Cette croissance économique potentielle inférieure à 2 % par année aura toutes sortes d’impacts, explique l’économiste. La création de nouvelle richesse se fera plus lente dans son ensemble au Canada. Pour les épargnants, les taux d’intérêt seront plus bas en même temps que les compagnies canadiennes feront moins de profits et offriront, par conséquent, des rendements moindres en Bourse. Se ralentissement économique se traduira aussi par une plus faible création d’emplois. « Comme le choc démographique amènera une diminution de la main-d’oeuvre disponible, il est à prévoir que le nombre de chômeurs baisse et que la rémunération offerte aux travailleurs augmente,note l’économiste de Desjardins.

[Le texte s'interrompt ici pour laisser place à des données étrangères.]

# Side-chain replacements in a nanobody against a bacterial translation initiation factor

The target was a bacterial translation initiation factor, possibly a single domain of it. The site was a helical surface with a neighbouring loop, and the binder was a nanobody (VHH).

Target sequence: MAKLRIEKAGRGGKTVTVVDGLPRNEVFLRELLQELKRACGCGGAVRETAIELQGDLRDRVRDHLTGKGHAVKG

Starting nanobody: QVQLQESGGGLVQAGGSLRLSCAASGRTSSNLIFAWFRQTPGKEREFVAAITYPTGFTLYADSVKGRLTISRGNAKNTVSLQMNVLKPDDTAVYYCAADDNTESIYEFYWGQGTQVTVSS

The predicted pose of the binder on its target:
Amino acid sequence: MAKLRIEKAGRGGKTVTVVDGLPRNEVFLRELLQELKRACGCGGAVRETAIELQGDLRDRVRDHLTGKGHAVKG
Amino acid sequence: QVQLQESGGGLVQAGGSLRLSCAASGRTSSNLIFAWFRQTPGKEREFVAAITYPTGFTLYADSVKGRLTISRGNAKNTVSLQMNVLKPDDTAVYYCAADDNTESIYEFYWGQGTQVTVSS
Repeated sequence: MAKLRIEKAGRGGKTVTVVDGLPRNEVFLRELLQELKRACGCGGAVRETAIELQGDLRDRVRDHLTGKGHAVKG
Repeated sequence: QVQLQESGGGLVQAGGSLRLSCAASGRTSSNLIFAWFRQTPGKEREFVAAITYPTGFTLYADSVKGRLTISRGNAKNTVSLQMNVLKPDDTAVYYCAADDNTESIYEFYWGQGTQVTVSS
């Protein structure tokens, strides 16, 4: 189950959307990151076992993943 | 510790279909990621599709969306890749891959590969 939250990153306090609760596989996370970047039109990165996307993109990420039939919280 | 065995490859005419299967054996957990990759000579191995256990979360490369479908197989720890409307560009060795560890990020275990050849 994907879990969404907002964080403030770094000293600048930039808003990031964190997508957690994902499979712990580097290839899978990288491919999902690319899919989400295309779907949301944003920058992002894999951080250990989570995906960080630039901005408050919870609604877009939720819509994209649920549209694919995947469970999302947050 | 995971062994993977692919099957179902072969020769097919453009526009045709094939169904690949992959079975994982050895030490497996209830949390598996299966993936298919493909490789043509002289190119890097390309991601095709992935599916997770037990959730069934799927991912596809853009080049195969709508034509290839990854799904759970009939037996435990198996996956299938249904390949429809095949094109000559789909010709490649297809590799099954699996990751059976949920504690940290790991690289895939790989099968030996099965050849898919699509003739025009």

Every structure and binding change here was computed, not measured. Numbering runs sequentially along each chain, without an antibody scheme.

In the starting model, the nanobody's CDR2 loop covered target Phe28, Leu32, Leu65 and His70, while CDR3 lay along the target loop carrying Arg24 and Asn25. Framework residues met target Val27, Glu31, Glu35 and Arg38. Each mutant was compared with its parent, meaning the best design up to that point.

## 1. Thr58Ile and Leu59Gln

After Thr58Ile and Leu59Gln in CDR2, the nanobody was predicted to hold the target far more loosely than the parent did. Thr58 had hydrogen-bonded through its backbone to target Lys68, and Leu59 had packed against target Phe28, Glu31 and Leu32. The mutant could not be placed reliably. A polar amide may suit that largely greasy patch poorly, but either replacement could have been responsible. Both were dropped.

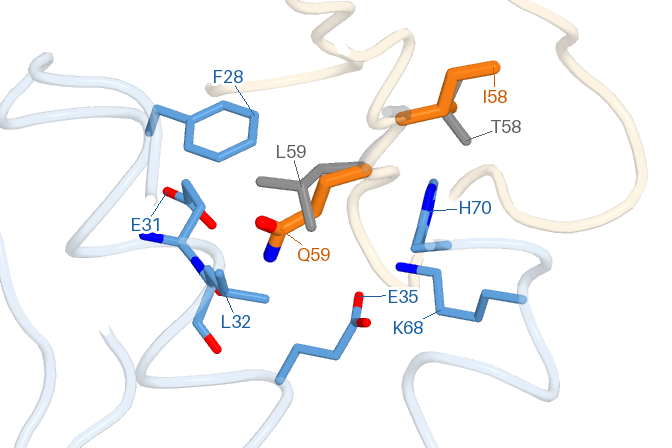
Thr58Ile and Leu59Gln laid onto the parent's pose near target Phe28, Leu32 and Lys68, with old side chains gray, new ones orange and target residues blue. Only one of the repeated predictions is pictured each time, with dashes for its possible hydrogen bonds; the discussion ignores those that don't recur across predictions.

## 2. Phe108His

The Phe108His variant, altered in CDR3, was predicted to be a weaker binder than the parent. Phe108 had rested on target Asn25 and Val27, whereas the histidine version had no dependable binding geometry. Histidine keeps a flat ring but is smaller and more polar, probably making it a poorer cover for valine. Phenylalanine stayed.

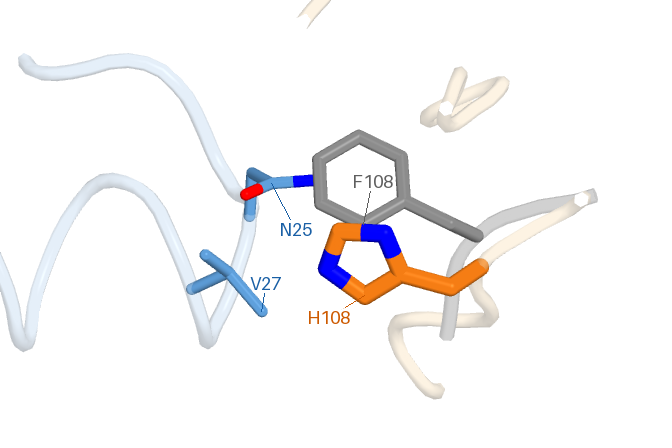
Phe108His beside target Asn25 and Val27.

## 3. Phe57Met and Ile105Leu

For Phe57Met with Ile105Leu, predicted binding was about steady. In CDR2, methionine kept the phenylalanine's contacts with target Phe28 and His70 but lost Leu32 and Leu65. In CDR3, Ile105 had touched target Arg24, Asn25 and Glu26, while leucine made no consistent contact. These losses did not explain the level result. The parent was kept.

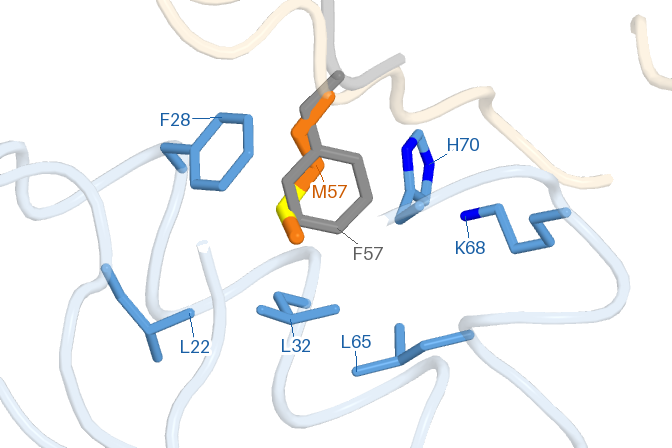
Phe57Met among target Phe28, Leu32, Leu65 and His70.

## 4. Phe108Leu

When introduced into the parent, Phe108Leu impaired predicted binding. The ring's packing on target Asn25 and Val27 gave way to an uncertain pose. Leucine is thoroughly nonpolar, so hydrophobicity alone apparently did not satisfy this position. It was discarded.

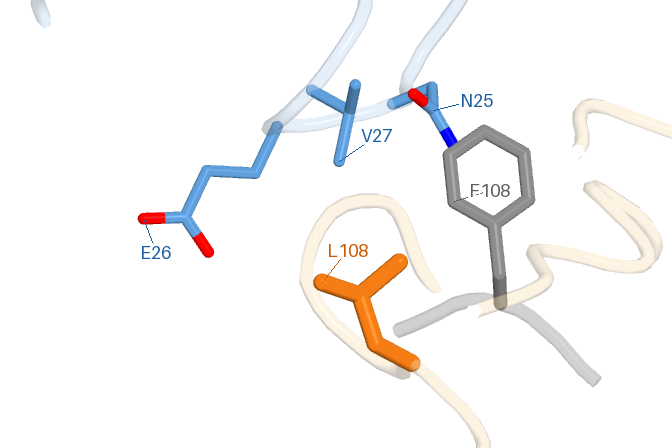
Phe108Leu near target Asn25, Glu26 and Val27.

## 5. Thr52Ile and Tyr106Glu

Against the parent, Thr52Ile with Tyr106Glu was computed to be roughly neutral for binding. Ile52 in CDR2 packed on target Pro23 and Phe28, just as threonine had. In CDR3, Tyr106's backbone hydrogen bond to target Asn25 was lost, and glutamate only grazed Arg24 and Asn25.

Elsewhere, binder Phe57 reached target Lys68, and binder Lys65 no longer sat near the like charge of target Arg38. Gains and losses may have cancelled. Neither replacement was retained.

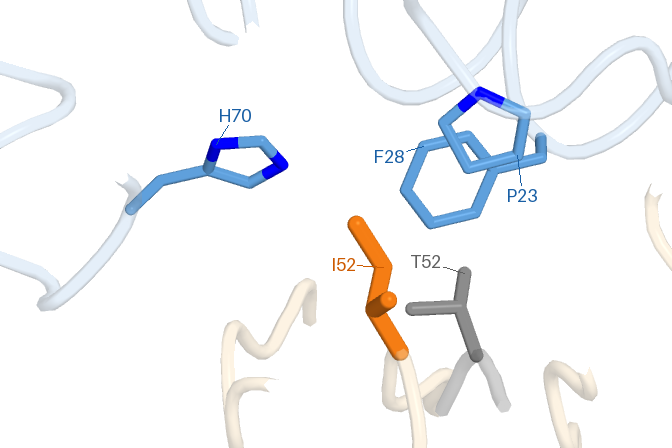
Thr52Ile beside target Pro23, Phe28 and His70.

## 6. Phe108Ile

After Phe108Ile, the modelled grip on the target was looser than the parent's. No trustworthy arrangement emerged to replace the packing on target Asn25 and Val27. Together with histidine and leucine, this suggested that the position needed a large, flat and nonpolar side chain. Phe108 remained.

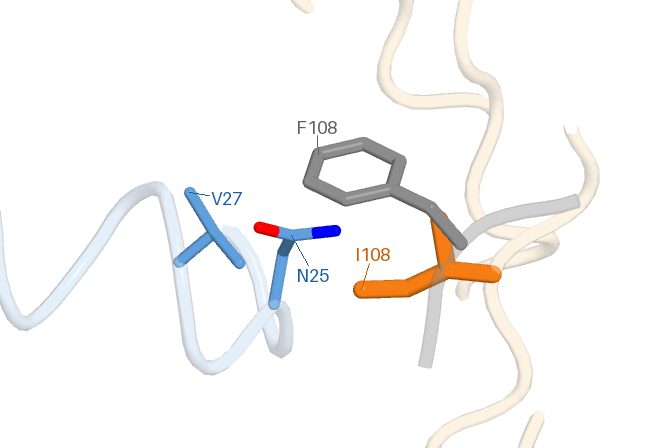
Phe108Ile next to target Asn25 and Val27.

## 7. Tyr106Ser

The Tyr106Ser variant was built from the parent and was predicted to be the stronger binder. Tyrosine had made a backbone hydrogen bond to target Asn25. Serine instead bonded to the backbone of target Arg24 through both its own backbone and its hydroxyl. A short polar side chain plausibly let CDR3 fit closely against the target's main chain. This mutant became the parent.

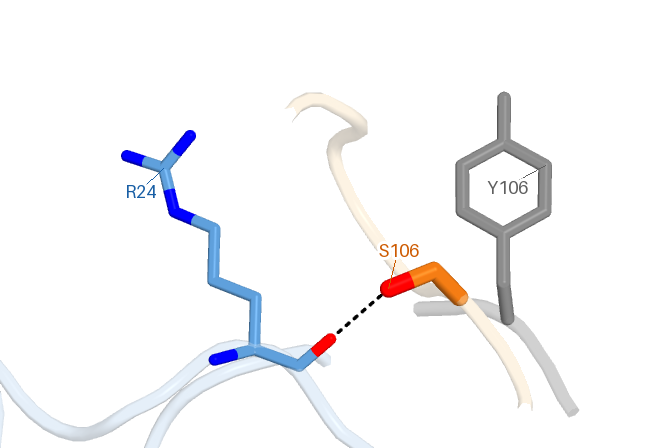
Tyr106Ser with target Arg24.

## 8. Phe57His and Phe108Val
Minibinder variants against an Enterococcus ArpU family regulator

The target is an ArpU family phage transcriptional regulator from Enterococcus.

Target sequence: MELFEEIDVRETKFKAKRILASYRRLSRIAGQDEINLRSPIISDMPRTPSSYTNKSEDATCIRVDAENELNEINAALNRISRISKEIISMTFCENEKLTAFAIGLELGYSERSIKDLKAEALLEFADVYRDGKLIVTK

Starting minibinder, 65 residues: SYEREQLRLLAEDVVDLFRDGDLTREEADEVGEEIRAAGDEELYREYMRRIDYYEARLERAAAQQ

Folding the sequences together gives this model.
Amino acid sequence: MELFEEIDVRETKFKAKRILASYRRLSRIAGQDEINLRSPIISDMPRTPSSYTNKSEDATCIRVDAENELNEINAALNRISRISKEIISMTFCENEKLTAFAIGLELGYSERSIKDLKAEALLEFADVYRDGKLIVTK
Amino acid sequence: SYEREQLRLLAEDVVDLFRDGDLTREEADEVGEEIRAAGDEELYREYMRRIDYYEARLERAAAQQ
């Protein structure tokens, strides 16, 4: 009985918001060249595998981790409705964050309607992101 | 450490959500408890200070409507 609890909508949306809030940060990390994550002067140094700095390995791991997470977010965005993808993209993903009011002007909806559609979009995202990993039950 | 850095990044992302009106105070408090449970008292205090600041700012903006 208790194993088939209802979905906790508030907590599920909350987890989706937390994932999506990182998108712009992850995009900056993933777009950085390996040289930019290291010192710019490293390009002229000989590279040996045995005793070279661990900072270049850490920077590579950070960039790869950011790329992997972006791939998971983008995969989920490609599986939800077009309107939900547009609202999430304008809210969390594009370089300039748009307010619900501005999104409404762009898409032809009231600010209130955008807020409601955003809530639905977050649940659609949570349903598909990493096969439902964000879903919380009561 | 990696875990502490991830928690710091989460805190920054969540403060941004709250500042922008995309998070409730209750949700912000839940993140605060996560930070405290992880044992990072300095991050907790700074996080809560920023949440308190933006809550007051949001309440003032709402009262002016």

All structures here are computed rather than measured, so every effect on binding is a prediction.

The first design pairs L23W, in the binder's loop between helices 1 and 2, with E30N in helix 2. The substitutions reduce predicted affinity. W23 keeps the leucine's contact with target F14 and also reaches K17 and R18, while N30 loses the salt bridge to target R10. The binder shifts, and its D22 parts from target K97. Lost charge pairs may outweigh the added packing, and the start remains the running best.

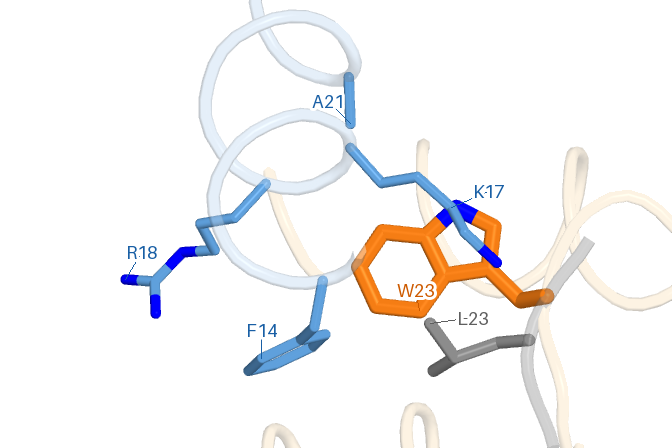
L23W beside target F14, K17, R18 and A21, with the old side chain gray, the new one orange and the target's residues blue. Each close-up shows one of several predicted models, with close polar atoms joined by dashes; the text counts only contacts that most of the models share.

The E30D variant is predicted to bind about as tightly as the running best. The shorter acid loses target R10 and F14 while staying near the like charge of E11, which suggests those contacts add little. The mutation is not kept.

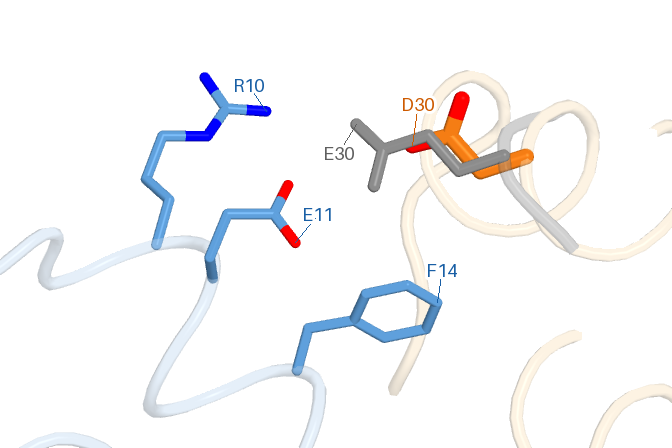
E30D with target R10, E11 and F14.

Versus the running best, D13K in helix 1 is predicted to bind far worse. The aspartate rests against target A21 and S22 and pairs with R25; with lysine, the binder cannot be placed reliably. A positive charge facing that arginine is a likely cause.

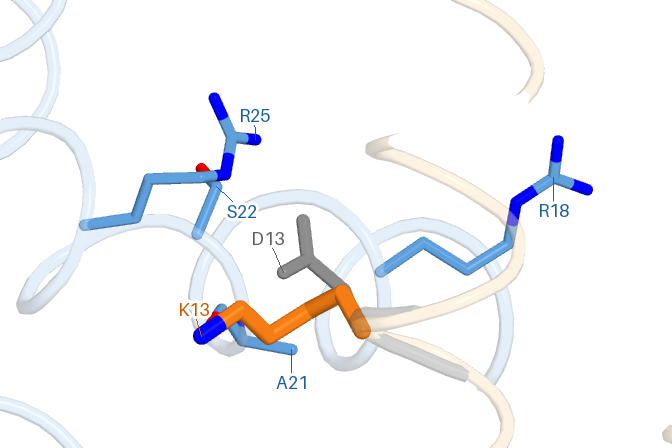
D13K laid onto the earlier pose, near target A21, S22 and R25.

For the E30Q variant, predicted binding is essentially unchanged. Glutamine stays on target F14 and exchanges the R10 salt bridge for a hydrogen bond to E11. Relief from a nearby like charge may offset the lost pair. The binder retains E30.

Mais il n’est pas sûr qu’on en profite tellement parce que les programmes sociaux deviendront plus chers aussi avec le vieillissement des baby-boomers. »

La croissance au Québec sera à peine de 1%

Embrassant le Canada dans son ensemble, cette analyse ne s’arrête pas aux différences attendues entre les provinces. « Le Québec sera parmi les pires », prévient toutefois Benoit P. Durocher. On prévoit, dit-il, que le choc démographique y sera si grand qu’on ne pourra pas compter sur une augmentation du nombre total d’heures travaillées. Toute la croissance économique devra donc venir uniquement des gains de productivité. Desjardins prévoit ainsi, pour l’économie québécoise de 2021 à 2030, un taux de croissance moyen de tout au plus 1 %.